* _Exercise directions_
Where the material below has a line containing "Varying an antibody", start repeating exactly, and keep going through the line containing "Folding the sequences", with no other lines.

* _Supplied information_

------------------------------------

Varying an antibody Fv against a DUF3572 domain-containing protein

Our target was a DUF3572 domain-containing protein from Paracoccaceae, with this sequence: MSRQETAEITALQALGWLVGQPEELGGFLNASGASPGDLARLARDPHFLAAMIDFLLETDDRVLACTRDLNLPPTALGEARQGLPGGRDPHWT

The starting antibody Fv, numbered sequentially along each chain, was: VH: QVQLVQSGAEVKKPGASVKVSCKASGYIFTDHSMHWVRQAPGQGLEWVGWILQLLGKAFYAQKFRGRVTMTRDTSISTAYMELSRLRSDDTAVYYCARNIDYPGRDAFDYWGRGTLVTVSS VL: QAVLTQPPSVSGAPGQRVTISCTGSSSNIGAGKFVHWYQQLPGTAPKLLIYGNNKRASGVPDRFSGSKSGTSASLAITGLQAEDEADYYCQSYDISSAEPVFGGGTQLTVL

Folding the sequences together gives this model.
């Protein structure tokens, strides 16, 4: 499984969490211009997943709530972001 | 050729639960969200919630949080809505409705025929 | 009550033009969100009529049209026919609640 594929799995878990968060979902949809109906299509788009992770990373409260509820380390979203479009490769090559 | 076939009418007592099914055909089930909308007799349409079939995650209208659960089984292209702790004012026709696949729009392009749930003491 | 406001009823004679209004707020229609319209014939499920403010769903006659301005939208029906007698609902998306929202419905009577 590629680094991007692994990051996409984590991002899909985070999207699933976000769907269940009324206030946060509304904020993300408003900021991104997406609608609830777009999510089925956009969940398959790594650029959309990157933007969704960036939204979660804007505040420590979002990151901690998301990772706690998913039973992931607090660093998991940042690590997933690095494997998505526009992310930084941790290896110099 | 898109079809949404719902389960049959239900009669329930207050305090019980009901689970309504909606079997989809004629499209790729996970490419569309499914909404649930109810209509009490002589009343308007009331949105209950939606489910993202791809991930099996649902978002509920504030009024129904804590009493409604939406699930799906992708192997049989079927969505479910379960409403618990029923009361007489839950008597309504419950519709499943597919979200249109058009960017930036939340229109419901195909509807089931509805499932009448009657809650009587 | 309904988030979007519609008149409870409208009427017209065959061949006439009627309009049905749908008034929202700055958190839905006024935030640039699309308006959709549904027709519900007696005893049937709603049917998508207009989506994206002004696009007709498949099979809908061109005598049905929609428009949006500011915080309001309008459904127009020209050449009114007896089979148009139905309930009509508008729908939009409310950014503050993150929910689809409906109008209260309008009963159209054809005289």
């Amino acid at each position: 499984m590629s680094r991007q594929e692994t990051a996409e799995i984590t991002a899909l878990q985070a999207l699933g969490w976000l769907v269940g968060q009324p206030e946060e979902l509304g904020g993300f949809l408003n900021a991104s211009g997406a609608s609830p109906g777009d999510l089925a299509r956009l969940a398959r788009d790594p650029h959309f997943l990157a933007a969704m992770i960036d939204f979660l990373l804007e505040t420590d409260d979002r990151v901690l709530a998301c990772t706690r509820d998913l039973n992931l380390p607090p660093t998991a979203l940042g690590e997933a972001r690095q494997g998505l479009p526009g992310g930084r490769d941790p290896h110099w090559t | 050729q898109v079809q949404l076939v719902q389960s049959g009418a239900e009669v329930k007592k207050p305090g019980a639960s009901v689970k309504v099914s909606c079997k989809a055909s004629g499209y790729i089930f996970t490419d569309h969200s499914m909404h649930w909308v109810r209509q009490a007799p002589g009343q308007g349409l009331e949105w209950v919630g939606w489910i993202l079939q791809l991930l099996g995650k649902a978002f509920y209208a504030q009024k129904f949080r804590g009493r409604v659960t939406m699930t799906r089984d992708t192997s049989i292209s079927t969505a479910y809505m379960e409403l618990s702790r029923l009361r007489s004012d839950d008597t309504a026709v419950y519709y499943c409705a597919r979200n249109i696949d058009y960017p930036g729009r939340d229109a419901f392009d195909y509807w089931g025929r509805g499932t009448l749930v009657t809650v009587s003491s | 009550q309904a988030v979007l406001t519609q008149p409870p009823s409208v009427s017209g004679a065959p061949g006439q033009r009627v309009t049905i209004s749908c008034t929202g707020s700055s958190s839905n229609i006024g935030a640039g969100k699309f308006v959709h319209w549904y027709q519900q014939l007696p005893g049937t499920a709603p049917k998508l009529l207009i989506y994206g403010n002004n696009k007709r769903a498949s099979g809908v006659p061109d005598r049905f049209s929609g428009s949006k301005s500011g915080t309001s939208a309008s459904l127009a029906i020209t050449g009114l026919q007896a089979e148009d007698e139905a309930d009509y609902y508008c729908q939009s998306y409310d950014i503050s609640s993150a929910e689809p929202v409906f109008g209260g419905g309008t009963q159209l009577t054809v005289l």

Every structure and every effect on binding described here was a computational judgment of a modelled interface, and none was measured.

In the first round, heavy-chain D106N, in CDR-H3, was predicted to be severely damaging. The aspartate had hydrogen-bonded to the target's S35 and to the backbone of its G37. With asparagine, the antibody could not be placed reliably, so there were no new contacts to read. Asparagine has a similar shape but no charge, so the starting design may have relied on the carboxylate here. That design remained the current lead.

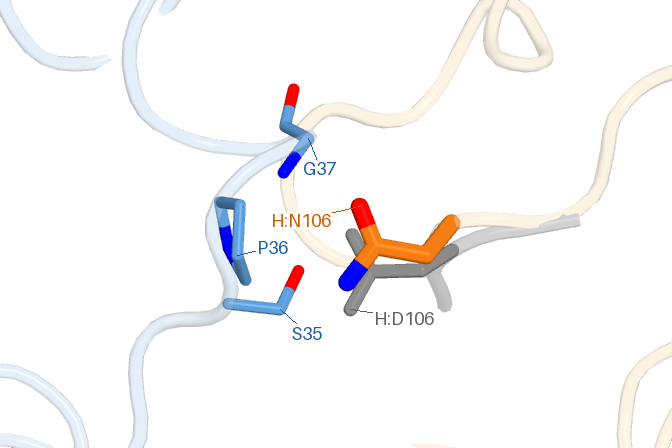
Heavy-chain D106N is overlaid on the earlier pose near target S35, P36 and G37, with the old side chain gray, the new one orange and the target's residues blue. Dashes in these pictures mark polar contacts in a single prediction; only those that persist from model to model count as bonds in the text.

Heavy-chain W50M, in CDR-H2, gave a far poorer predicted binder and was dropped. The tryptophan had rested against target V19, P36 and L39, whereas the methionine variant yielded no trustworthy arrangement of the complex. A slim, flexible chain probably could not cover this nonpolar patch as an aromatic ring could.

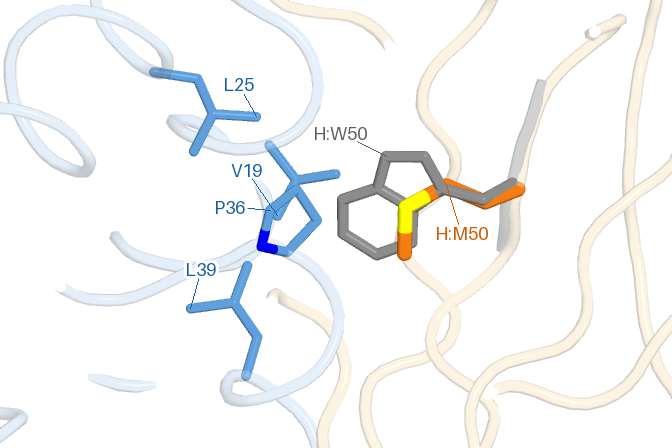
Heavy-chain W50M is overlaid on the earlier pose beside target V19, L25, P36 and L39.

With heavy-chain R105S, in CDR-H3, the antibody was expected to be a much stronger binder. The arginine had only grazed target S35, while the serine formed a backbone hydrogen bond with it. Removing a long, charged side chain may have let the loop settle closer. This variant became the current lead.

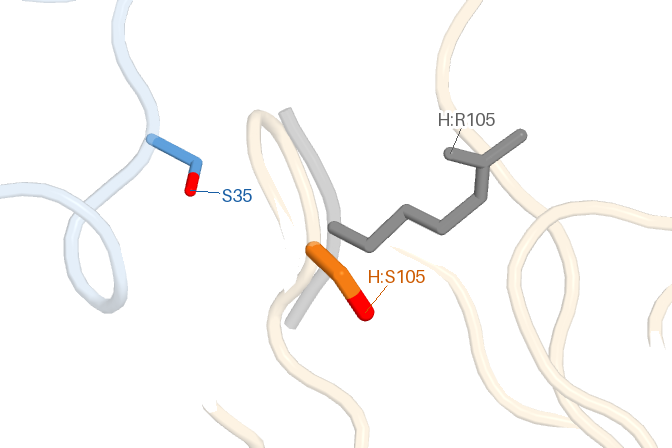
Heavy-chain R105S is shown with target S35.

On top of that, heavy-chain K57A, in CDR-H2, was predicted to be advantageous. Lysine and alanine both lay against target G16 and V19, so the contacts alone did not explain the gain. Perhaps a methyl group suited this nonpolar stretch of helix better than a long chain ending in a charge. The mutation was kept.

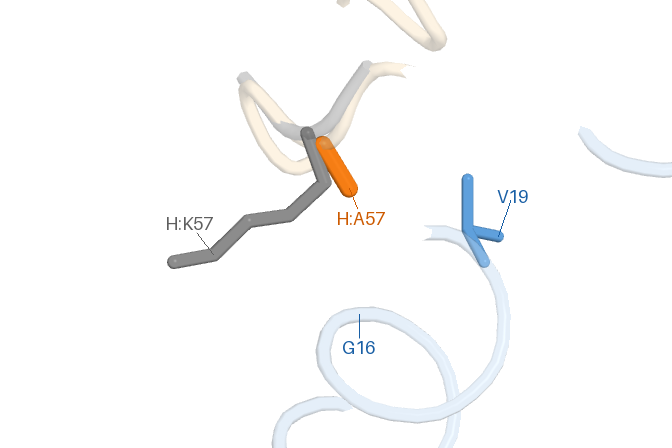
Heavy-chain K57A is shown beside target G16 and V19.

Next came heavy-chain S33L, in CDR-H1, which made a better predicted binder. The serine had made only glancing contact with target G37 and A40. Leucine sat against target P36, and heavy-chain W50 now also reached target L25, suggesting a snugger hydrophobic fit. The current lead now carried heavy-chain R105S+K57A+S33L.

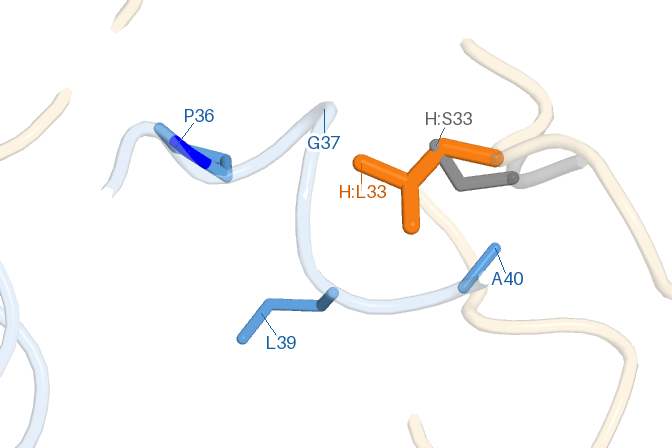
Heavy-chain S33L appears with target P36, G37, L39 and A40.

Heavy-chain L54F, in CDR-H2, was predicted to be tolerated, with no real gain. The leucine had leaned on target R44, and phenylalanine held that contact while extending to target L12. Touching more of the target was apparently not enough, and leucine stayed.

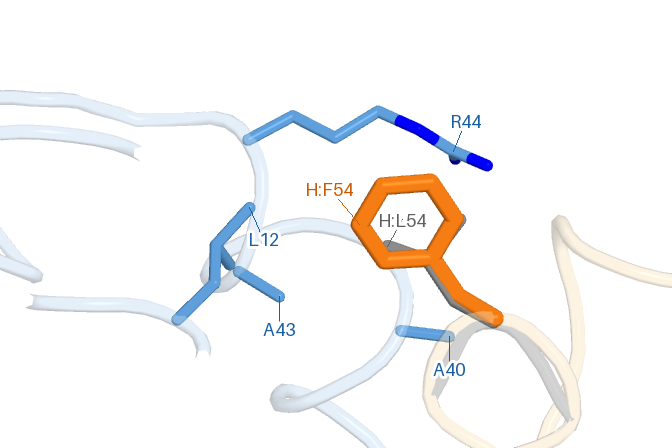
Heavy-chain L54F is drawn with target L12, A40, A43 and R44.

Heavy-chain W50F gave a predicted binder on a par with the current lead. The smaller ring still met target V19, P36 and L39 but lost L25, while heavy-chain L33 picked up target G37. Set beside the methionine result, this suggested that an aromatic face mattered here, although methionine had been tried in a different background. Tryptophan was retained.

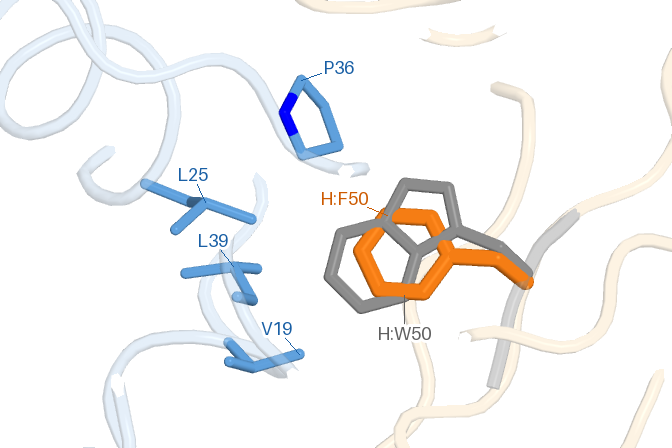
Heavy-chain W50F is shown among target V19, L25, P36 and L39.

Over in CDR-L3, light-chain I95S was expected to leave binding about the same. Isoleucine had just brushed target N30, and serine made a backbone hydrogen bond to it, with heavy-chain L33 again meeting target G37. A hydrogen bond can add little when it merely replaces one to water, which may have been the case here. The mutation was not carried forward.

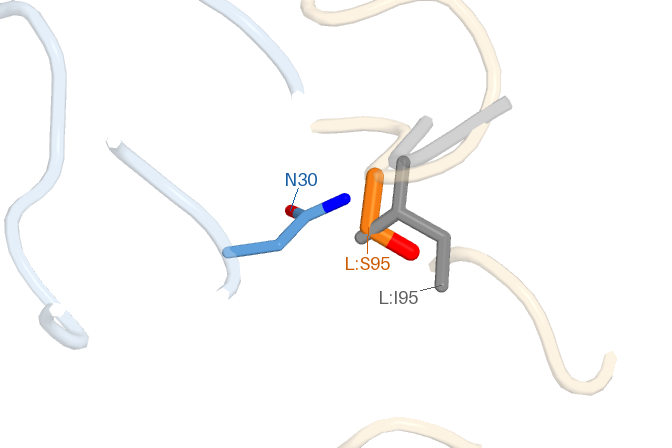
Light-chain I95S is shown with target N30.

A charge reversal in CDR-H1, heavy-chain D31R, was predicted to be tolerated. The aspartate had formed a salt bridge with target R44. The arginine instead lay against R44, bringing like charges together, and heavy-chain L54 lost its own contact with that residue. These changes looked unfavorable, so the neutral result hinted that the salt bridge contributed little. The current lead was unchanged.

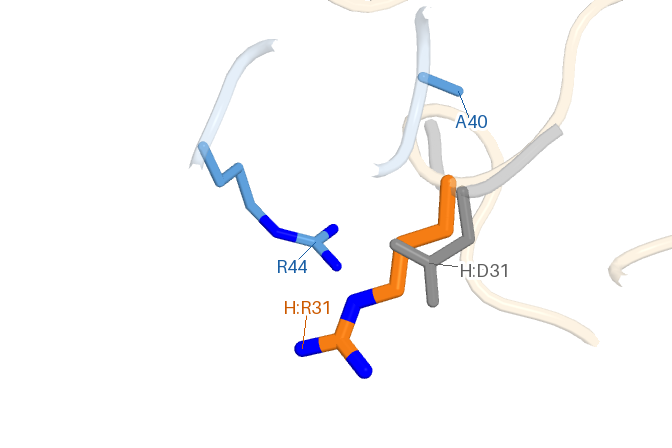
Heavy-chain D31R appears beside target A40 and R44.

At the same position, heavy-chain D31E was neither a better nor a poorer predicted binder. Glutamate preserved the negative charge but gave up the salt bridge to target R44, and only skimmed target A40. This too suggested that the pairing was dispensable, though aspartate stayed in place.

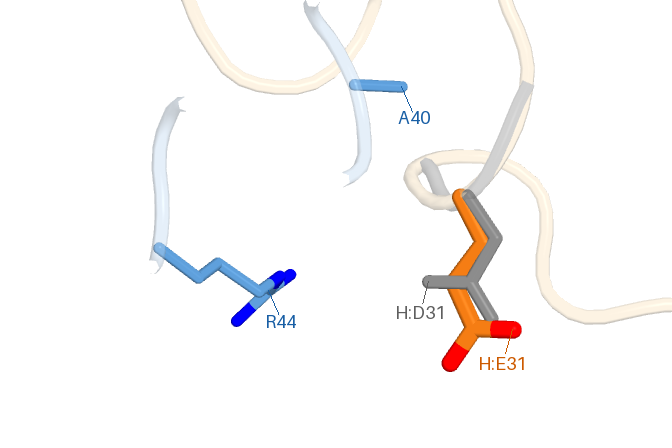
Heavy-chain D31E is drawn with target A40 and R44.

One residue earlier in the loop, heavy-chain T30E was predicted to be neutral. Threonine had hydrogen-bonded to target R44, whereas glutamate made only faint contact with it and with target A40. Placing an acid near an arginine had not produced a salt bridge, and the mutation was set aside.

------------------------------------

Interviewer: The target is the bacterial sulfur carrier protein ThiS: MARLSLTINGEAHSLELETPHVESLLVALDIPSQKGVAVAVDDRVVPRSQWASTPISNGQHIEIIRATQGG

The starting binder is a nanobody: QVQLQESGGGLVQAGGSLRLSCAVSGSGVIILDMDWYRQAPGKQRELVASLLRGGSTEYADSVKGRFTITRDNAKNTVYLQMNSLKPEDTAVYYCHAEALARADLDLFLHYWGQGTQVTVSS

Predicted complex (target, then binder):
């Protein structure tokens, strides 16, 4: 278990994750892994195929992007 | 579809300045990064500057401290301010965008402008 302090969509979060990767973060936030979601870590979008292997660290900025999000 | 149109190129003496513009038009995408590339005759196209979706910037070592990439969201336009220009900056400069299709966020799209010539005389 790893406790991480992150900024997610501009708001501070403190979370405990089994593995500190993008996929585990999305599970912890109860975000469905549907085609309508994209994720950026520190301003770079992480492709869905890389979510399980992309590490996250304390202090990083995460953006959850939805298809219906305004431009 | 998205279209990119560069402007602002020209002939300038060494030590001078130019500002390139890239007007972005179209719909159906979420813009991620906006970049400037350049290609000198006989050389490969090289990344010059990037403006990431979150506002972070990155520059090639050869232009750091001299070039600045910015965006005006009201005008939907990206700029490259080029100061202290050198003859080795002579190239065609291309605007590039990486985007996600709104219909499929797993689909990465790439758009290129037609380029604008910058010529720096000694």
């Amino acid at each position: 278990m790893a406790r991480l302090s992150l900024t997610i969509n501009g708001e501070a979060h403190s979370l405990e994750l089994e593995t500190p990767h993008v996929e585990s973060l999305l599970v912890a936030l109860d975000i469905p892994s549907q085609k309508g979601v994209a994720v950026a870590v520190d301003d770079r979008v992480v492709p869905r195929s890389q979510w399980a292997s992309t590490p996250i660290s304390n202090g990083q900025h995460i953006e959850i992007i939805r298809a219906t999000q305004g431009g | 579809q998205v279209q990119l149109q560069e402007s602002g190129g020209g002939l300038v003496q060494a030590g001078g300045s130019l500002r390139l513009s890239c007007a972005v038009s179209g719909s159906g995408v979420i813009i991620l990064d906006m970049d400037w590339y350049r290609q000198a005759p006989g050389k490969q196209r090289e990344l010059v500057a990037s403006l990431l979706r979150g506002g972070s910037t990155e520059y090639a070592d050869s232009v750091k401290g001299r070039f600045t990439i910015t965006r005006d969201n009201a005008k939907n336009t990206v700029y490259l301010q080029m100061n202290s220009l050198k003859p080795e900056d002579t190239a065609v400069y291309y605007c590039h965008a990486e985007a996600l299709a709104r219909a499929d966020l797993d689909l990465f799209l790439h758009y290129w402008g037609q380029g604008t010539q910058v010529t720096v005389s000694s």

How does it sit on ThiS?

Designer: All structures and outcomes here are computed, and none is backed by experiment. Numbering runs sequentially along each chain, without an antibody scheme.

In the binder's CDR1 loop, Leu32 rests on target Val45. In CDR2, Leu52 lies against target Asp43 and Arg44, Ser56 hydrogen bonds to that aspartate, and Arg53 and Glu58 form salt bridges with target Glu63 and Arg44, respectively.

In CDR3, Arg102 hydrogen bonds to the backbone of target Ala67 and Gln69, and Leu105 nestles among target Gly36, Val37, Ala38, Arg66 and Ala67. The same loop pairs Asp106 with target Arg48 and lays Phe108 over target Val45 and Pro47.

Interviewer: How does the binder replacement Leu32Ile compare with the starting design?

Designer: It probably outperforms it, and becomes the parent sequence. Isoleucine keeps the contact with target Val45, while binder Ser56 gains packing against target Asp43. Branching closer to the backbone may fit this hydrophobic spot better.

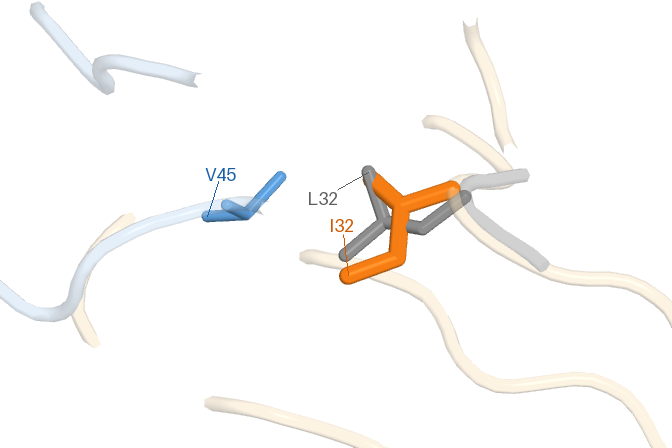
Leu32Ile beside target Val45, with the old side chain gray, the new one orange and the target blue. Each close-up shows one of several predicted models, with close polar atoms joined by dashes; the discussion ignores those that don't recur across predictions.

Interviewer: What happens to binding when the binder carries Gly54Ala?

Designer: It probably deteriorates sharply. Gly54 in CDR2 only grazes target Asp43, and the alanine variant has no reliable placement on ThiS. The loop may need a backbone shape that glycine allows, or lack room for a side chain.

------------------------------------

* _Result of this task_
Varying an antibody Fv against a DUF3572 domain-containing protein

Our target was a DUF3572 domain-containing protein from Paracoccaceae, with this sequence: MSRQETAEITALQALGWLVGQPEELGGFLNASGASPGDLARLARDPHFLAAMIDFLLETDDRVLACTRDLNLPPTALGEARQGLPGGRDPHWT

The starting antibody Fv, numbered sequentially along each chain, was: VH: QVQLVQSGAEVKKPGASVKVSCKASGYIFTDHSMHWVRQAPGQGLEWVGWILQLLGKAFYAQKFRGRVTMTRDTSISTAYMELSRLRSDDTAVYYCARNIDYPGRDAFDYWGRGTLVTVSS VL: QAVLTQPPSVSGAPGQRVTISCTGSSSNIGAGKFVHWYQQLPGTAPKLLIYGNNKRASGVPDRFSGSKSGTSASLAITGLQAEDEADYYCQSYDISSAEPVFGGGTQLTVL

Folding the sequences together gives this model.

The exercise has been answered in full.